I haven’t been interested in anything Star Trek in years. I mean, we’re kinda Voyager here. Yes I’ve heard great things about Discovery, I can appreciate the ideas behind Strange New Worlds retro-forward work. It’s just that I’m tired of Star Trek despite the fact that like many a geek, it was formative in my life.

But now Trek seems over-saturated and overdone. I mean it’s not Star Wars level and definitely not Marvel, but you know, haven’t we kind have done all of this? Do we have to keep rehashing things? What the hell is up with the various Spock plots and time travel? Can’t we, I dunno, move on for awhile?

So you’d think I’d be incredibility indifferent to the animated Trek dramedy, Lower Decks. I mean I even tried to get into it twice, and though I appreciated it, the show just didn’t do it for me. Well, didn’t do anything until a friend got into it, and I gave it one more spin.

Then I was hooked. On a Star Trek show.

If you’re not familiar with Lower Decks – and maybe you are, it’s fine – it’s an animated half hour show set in “recent” Star Trek continuity, the 24th century of the imagined future.
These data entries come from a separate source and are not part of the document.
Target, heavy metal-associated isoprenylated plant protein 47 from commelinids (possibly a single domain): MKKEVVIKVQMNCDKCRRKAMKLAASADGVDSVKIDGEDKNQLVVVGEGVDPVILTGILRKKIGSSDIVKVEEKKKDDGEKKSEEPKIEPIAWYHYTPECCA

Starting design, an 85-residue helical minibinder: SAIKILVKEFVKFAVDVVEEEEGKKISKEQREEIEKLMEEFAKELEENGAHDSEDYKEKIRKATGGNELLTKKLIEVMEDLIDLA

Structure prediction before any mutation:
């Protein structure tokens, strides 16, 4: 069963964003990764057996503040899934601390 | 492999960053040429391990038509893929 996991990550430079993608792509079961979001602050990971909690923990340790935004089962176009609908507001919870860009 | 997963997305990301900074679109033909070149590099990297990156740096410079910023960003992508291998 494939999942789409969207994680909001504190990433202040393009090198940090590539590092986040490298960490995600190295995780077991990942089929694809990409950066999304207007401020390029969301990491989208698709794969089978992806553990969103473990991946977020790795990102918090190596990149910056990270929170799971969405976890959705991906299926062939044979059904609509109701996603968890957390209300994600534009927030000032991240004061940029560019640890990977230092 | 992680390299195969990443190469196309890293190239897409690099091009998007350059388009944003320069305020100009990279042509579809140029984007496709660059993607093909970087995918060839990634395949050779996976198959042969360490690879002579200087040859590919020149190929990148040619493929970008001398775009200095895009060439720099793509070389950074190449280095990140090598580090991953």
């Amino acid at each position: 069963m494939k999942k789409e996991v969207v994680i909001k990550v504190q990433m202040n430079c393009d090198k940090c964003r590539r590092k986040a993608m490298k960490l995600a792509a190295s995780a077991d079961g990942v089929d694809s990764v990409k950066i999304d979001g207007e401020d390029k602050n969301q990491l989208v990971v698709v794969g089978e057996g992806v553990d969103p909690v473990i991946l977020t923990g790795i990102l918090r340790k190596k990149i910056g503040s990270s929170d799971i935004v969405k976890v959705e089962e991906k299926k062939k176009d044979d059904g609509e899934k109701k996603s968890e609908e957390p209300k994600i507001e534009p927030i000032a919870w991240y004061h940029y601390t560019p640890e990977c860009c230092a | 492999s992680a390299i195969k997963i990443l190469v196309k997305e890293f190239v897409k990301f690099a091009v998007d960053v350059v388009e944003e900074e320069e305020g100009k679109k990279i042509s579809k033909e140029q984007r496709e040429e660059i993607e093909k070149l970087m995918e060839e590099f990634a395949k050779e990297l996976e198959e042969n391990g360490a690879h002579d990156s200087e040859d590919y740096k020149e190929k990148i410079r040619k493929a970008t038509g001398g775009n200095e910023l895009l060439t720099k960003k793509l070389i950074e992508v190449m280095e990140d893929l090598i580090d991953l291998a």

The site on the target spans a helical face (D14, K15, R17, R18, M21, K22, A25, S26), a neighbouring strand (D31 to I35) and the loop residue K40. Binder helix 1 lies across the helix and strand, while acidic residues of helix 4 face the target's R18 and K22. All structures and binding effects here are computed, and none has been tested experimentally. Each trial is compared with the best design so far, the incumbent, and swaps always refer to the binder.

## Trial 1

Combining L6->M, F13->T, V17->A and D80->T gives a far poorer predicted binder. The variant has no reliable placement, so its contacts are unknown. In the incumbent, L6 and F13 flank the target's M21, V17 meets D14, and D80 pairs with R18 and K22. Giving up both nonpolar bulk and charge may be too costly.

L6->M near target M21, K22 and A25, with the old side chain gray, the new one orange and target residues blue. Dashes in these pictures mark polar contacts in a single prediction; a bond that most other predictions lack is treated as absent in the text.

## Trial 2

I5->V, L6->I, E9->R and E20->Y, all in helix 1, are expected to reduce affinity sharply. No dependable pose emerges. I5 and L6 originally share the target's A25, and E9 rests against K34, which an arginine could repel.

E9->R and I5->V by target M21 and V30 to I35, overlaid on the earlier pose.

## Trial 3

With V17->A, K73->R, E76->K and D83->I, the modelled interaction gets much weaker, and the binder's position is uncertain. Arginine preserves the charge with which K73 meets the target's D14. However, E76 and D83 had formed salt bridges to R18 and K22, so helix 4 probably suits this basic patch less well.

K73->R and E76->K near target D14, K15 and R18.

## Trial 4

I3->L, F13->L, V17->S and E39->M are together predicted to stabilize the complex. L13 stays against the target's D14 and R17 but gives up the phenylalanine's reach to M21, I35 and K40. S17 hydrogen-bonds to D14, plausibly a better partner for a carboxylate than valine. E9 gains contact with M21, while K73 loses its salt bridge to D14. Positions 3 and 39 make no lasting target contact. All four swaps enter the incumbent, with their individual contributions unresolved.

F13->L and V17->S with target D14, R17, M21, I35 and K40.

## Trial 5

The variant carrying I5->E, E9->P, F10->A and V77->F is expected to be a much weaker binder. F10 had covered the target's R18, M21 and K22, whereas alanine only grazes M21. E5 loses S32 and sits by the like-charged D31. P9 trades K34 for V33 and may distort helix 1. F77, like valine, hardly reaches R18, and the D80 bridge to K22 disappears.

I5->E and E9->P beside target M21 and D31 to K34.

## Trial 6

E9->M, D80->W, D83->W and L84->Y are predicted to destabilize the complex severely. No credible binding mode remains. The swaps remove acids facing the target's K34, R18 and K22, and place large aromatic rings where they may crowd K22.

The show doesn’t involve glamorous front-line flagships, but the Cerritos, a class of starship used for support, transport, “second contact” and less spectacular activities. The story also focuses on four friends who are “Lower Deckers,” relatively new spacefarers of low rank stuck with uninteresting and menial tasks, even if those drag them into adventures.
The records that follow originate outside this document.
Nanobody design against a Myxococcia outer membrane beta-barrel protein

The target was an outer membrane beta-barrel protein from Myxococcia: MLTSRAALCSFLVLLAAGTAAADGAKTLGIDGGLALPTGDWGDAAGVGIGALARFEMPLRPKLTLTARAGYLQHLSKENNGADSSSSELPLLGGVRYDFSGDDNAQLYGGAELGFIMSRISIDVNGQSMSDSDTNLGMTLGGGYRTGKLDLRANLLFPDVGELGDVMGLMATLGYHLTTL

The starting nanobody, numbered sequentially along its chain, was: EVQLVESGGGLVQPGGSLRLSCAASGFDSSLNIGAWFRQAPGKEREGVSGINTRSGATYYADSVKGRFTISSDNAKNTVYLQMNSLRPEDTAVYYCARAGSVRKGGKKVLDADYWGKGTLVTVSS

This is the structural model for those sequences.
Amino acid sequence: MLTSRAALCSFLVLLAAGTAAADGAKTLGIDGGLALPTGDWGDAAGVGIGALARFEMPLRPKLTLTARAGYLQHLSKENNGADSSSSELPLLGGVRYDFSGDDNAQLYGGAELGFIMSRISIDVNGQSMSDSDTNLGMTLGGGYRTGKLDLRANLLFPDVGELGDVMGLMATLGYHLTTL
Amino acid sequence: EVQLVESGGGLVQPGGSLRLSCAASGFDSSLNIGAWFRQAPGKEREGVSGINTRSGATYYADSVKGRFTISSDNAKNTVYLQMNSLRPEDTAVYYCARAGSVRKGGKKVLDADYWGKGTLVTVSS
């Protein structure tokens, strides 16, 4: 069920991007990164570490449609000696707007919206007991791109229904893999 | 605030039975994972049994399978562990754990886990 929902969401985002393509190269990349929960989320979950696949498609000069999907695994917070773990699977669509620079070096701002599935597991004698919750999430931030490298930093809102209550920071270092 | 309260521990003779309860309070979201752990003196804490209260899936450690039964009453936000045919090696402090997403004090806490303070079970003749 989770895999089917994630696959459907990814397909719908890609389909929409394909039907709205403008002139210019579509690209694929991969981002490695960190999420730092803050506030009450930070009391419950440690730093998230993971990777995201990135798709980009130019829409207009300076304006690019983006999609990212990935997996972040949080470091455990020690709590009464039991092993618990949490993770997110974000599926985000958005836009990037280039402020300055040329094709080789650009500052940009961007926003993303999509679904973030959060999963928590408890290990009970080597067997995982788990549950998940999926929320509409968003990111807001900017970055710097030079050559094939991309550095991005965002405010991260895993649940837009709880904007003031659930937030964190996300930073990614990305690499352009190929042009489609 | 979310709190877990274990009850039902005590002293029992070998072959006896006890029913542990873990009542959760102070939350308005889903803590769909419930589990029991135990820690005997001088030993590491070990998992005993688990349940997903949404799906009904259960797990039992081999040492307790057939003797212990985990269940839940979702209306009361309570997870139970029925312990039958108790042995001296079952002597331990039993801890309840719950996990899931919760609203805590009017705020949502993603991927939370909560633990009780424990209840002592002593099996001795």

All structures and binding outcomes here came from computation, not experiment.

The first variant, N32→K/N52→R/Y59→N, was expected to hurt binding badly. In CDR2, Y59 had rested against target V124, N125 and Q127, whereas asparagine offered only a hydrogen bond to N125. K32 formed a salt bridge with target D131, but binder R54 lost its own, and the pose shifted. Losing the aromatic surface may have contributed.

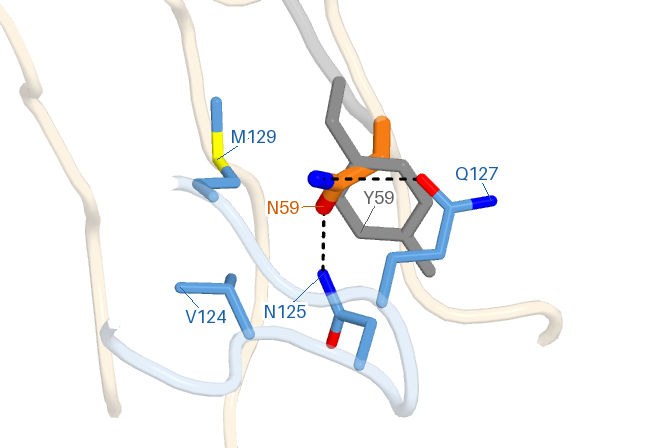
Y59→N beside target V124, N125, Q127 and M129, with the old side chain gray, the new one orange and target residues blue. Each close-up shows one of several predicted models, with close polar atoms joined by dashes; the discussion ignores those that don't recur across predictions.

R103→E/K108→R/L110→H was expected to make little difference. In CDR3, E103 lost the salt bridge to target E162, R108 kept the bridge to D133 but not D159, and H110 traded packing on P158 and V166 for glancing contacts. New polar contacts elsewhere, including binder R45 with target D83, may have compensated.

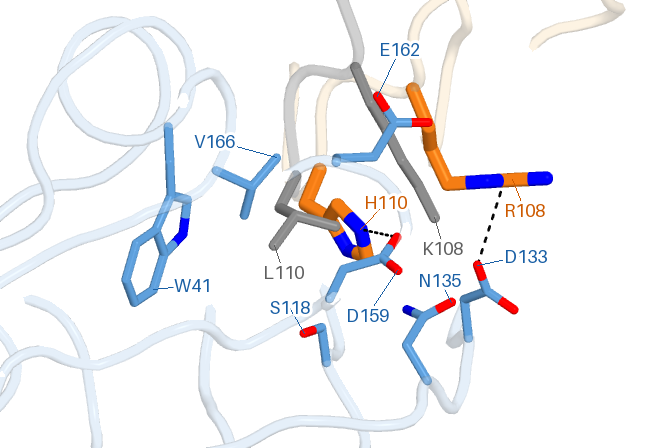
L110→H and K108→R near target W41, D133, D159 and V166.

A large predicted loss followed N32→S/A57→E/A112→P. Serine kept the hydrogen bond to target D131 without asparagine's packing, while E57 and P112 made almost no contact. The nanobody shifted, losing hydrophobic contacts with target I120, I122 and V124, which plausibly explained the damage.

It’s Star Trek from the bottom up, but it doesn’t stop there.

The show is steeped in Trek lore, sometimes carrying concepts and even entire past episodes to their logical-if-ridiculous conclusions. People are used to strange energies evolving others into insane gods or temporarily switching bodies. First contact with aliens has to be followed up by someone doing the real work of shuffling around annoying diplomats and hooking planets up to communications network. For that matter, what do you do with all those monomaniacal computers endlessly plaguing alien civilizations – oh and has anyone checked up on those societies lately?

It’s every Trek trope and plenty of obscure lore falling on capable-if-neurotic shoulders of the Lower Deckers and the Cerritos crew. In many ways it’s akin to the Venture Brothers, which seemed to be a parody of cartoons, but was more of a heartfelt homage. Lower Decks just operates with a more defined property, the entire Star Trek janky extended universe.

It’s probably the most Star Trek of any Star Trek if you get my drift. I enjoy it because it’s not just another Star Trek show but an extrapolation by some talented writers.. The decades of continuity sort of roll downhill to the back-of-the-line Cerritos and the Lower Deckers.

It’s a kind of capstone for Star Trek, summing so much if it up in a way both funny and sometimes touching.

However, when it is done, I also can’t see Star Trek interesting me again. Lower Decks really does feel like a capstone, that there’s nothing more to do beyond this. Maybe that’s why the fact there’s even a Lower Decks RPG resonated with me – it feels like Trek has been done so often it’s best in everyone’s hands.

Thus I approach Lower Decks with a kind of bitersweet sadness. I’ve got the same Trek rush I got with TOS and Net Gen – but also it’s the end of that as well. I also know people will try to keep Trek going as its an institution – I just won’t be interested.

But I’m glad to have Lower Decks as a way to rediscover and close out a love of Star Trek.